◆ **EXERCISE**
What lines in the entries below contain the word "directed"? Copy all of them.

◆ **RECORDS FOR PROCESSING**
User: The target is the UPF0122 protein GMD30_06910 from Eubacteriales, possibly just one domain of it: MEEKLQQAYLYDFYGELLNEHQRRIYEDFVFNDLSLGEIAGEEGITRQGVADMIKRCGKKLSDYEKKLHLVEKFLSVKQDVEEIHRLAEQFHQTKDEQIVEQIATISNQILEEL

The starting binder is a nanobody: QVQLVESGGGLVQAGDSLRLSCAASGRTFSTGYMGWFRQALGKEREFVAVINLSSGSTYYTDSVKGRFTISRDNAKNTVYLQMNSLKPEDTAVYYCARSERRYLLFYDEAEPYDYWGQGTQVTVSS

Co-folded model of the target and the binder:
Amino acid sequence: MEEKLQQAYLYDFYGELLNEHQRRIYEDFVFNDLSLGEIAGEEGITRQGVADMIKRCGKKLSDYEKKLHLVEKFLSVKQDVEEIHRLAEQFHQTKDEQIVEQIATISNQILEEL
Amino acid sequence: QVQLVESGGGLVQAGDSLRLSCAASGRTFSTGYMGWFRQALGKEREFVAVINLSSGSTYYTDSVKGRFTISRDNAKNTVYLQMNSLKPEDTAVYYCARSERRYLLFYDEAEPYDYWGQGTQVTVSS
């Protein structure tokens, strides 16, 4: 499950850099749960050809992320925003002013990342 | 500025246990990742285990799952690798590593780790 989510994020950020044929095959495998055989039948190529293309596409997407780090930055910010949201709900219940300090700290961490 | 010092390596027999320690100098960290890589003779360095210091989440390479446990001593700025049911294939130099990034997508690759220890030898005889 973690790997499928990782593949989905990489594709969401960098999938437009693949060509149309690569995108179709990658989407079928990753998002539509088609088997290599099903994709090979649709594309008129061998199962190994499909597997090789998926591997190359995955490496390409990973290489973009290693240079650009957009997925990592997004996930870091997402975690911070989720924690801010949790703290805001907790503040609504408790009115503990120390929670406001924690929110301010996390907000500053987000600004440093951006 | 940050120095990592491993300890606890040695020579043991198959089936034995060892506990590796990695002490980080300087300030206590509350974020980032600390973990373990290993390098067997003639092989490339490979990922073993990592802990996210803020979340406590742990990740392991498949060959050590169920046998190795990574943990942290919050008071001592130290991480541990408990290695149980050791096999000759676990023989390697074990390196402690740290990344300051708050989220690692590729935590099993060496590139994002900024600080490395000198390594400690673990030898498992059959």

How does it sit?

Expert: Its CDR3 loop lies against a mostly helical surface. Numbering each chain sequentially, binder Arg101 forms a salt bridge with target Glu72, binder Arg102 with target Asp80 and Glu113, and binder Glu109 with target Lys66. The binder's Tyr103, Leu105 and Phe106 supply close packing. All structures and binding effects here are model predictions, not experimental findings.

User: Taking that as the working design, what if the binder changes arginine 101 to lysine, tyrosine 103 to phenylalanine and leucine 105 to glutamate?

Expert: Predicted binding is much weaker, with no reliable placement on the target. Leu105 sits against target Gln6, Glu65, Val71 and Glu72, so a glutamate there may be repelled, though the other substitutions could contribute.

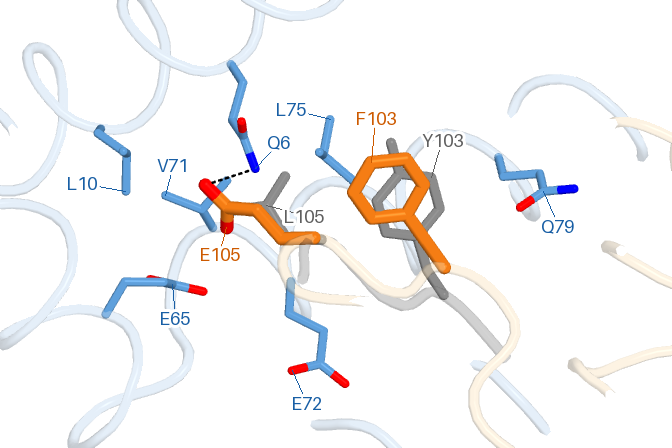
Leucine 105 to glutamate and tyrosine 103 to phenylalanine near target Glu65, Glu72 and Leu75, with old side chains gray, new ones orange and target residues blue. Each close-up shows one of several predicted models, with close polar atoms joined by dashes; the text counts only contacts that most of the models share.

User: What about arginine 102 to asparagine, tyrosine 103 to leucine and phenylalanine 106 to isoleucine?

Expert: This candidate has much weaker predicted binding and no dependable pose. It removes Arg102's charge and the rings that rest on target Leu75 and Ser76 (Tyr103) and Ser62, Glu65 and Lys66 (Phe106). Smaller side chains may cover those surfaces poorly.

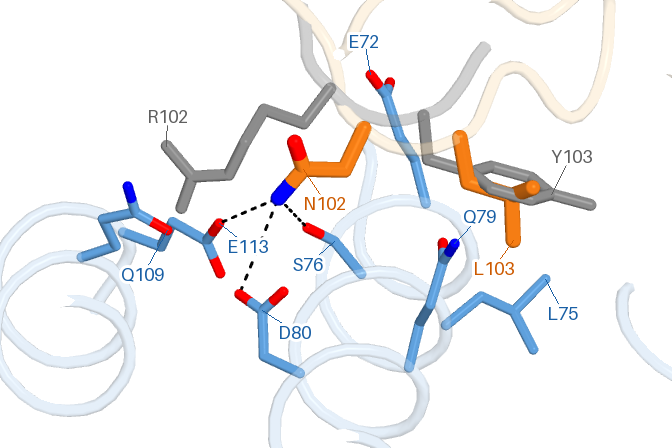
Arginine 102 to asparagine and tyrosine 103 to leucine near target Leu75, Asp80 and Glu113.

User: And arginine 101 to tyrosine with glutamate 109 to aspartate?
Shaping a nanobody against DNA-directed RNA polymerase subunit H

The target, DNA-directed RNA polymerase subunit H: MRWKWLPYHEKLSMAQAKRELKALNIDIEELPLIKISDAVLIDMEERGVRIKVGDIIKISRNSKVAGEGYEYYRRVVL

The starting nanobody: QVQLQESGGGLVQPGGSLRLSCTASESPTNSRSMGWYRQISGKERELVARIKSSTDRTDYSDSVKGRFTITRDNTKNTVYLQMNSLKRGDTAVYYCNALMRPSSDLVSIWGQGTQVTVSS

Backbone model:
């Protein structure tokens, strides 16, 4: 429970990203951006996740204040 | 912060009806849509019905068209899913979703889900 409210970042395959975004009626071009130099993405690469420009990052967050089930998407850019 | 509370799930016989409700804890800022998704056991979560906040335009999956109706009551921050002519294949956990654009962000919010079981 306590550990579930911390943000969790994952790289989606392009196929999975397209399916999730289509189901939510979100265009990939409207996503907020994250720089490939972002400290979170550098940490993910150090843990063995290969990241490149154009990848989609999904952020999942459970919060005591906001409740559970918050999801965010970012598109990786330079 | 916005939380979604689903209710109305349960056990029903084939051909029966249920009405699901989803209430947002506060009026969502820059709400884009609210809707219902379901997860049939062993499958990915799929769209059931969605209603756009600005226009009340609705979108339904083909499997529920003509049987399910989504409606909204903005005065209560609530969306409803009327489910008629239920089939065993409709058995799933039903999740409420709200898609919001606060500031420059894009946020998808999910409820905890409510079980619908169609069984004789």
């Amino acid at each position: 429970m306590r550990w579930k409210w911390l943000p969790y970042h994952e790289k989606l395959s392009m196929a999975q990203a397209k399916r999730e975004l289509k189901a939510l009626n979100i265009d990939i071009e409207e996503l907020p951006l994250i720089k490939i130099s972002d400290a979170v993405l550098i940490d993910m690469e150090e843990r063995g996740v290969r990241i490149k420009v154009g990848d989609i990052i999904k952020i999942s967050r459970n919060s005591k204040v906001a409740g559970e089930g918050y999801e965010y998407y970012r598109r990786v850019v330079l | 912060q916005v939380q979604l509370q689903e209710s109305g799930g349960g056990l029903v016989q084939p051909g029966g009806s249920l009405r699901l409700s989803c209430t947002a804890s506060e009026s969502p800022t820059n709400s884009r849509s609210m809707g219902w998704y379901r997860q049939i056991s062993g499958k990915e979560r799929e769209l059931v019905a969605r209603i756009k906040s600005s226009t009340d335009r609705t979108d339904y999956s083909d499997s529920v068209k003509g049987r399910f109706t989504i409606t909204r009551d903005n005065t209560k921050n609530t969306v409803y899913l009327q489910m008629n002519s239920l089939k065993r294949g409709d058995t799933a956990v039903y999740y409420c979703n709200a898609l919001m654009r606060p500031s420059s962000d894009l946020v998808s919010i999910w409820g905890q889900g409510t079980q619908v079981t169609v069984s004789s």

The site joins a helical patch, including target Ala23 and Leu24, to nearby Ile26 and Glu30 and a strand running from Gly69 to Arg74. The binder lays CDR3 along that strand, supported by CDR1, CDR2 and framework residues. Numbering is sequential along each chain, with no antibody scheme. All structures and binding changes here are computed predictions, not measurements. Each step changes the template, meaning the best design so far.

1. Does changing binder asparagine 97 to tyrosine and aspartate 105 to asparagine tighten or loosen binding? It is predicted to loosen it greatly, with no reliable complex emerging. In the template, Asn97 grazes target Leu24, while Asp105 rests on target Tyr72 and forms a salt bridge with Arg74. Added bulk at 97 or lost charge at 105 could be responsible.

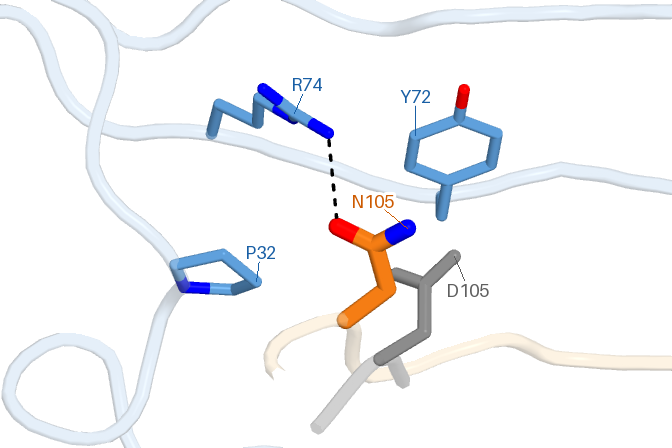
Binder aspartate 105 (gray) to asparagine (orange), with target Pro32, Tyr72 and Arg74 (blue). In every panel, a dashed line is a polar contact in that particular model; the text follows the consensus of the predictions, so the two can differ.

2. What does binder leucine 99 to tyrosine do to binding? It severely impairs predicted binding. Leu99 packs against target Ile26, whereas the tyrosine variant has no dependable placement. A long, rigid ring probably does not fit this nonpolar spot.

◆ **SOLUTION FOR THIS PROBLEM**
Shaping a nanobody against DNA-directed RNA polymerase subunit H
The target, DNA-directed RNA polymerase subunit H: MRWKWLPYHEKLSMAQAKRELKALNIDIEELPLIKISDAVLIDMEERGVRIKVGDIIKISRNSKVAGEGYEYYRRVVL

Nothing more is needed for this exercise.